List of MJHL seasons
- ← 2023–242025–26 →

= 2024–25 MJHL season =

Manitoba Junior Hockey League season

The 2024–25 season was the 108th season of the Manitoba Junior Hockey League (MJHL), a Junior A ice hockey league in Manitoba. The league's 13 teams played a 58-game regular season schedule beginning on 20 September 2024. The Northern Manitoba Blizzard won the league championship Turnbull Trophy and went on to represent the league at the national championship tournament in Calgary.

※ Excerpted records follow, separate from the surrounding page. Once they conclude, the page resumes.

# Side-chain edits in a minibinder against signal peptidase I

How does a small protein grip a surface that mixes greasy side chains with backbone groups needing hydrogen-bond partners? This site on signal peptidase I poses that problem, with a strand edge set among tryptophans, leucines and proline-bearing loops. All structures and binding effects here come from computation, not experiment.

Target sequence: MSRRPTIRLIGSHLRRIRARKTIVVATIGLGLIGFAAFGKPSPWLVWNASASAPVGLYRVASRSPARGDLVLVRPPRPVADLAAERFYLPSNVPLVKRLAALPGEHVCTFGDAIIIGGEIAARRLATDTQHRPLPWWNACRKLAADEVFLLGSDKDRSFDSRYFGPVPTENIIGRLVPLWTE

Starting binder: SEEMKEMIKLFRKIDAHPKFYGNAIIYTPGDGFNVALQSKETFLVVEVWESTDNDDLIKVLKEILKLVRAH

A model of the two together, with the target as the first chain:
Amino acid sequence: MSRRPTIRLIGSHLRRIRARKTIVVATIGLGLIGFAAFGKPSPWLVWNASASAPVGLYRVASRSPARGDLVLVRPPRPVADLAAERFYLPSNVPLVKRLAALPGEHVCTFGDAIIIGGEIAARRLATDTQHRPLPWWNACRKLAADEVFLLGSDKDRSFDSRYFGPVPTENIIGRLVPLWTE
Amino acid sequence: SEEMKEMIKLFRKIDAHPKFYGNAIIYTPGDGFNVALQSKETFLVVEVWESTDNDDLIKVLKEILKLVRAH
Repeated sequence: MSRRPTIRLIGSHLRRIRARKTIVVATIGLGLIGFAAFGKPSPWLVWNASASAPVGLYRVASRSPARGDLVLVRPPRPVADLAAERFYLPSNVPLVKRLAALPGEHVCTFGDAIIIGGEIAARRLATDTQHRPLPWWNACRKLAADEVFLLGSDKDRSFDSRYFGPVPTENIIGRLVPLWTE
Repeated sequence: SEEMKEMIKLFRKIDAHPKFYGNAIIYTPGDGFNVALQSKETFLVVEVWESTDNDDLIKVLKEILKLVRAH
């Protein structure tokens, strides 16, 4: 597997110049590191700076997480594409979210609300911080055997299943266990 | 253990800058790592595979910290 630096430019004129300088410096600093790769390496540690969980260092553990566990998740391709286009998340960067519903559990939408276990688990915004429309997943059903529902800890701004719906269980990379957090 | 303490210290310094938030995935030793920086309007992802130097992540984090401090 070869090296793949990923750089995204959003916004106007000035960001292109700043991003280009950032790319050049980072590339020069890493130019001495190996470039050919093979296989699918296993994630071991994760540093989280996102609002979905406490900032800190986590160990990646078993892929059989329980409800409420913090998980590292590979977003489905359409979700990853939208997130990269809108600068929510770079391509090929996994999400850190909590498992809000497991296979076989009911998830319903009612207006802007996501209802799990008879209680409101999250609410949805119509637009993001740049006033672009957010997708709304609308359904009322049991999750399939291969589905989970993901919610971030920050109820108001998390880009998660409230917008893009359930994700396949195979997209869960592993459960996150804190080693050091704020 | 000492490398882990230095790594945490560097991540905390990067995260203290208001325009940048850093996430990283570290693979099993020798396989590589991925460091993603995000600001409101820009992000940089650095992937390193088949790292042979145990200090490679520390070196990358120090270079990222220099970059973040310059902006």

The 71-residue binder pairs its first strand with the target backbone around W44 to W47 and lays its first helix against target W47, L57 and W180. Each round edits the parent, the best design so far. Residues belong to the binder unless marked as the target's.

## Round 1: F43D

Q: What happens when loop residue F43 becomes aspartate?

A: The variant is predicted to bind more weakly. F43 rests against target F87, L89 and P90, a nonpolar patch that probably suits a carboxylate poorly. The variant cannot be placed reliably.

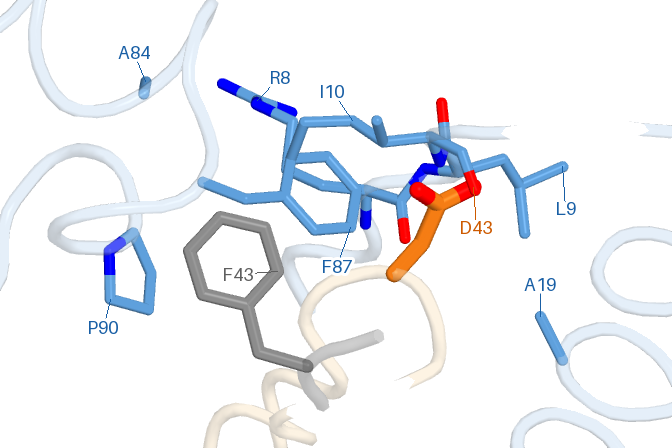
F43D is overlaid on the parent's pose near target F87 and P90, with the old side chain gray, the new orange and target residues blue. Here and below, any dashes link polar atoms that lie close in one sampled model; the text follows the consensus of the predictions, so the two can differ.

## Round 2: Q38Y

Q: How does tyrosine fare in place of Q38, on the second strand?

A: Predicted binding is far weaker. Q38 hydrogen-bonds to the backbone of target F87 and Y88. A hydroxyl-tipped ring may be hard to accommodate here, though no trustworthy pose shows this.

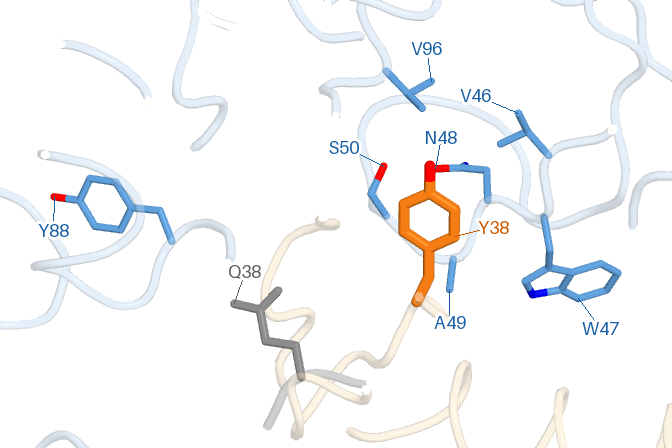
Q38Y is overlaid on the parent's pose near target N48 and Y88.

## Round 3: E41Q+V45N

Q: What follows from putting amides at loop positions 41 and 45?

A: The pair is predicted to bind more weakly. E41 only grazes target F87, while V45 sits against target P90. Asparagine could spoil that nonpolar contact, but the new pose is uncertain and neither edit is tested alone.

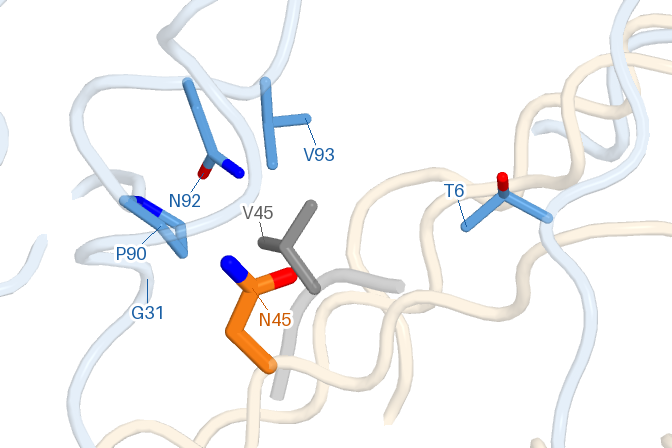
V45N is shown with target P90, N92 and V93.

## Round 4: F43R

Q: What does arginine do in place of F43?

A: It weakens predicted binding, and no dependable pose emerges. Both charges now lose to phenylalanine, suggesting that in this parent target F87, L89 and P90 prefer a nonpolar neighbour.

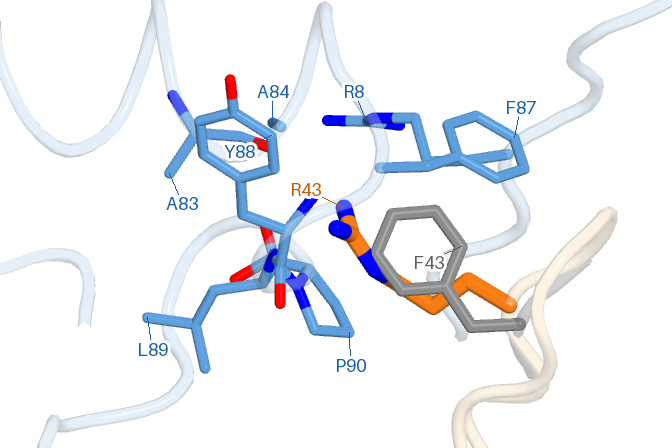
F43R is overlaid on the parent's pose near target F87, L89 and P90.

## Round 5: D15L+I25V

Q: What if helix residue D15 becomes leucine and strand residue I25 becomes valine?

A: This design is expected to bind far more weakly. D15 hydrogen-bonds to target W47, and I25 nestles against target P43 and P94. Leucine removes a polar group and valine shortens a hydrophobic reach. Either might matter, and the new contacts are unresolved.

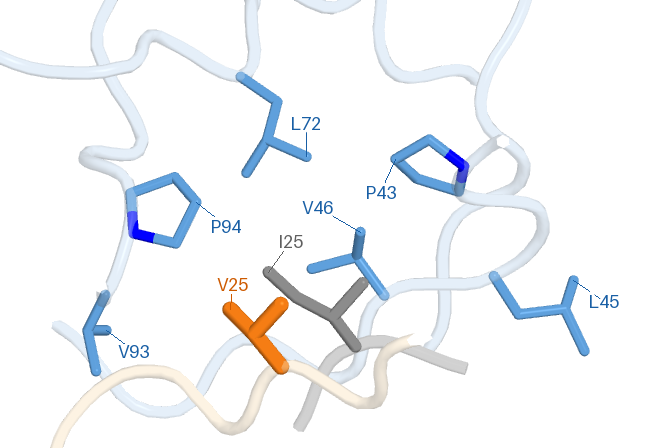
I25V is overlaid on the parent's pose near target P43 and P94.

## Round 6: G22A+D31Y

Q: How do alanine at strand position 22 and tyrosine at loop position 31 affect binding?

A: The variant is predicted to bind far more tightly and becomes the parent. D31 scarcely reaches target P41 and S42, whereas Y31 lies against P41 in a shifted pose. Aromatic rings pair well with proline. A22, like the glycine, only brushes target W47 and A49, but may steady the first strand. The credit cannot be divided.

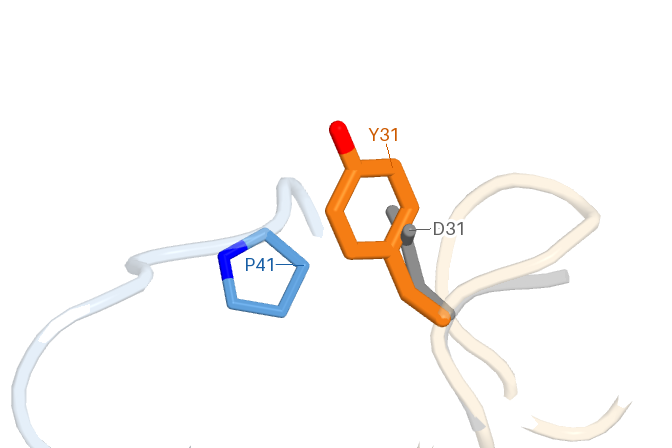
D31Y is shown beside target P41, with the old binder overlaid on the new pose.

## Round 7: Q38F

The 2024 MJHL draft took place on 2 June 2024. The league announced that it would discontinue the player draft in 2025. Consequently, prospects who were born in Manitoba in 2009 will be eligible to sign with any MJHL team. 2023 draft picks who remain unsigned as of August 1, 2024, and 2024 draft picks who remain unsigned as of August 1, 2025, will also be eligible to sign with any MJHL team.

The governing body, Hockey Canada, and its four western regional affiliates – BC Hockey, Hockey Alberta, Hockey Saskatchewan and Hockey Manitoba – will pilot the Western Canadian Development Model (WCDM). Under the WCDM, junior leagues will adopt most of the Western Hockey League rulebook, excluding some sections, and restrictions on 15-year-old affiliate players in the Western Hockey League will be loosened. Players that will be 18-years of age or older in the calendar year will be allowed to choose whether to use full-face protection or half-face protection, whilst younger players will be required to use full-face protection.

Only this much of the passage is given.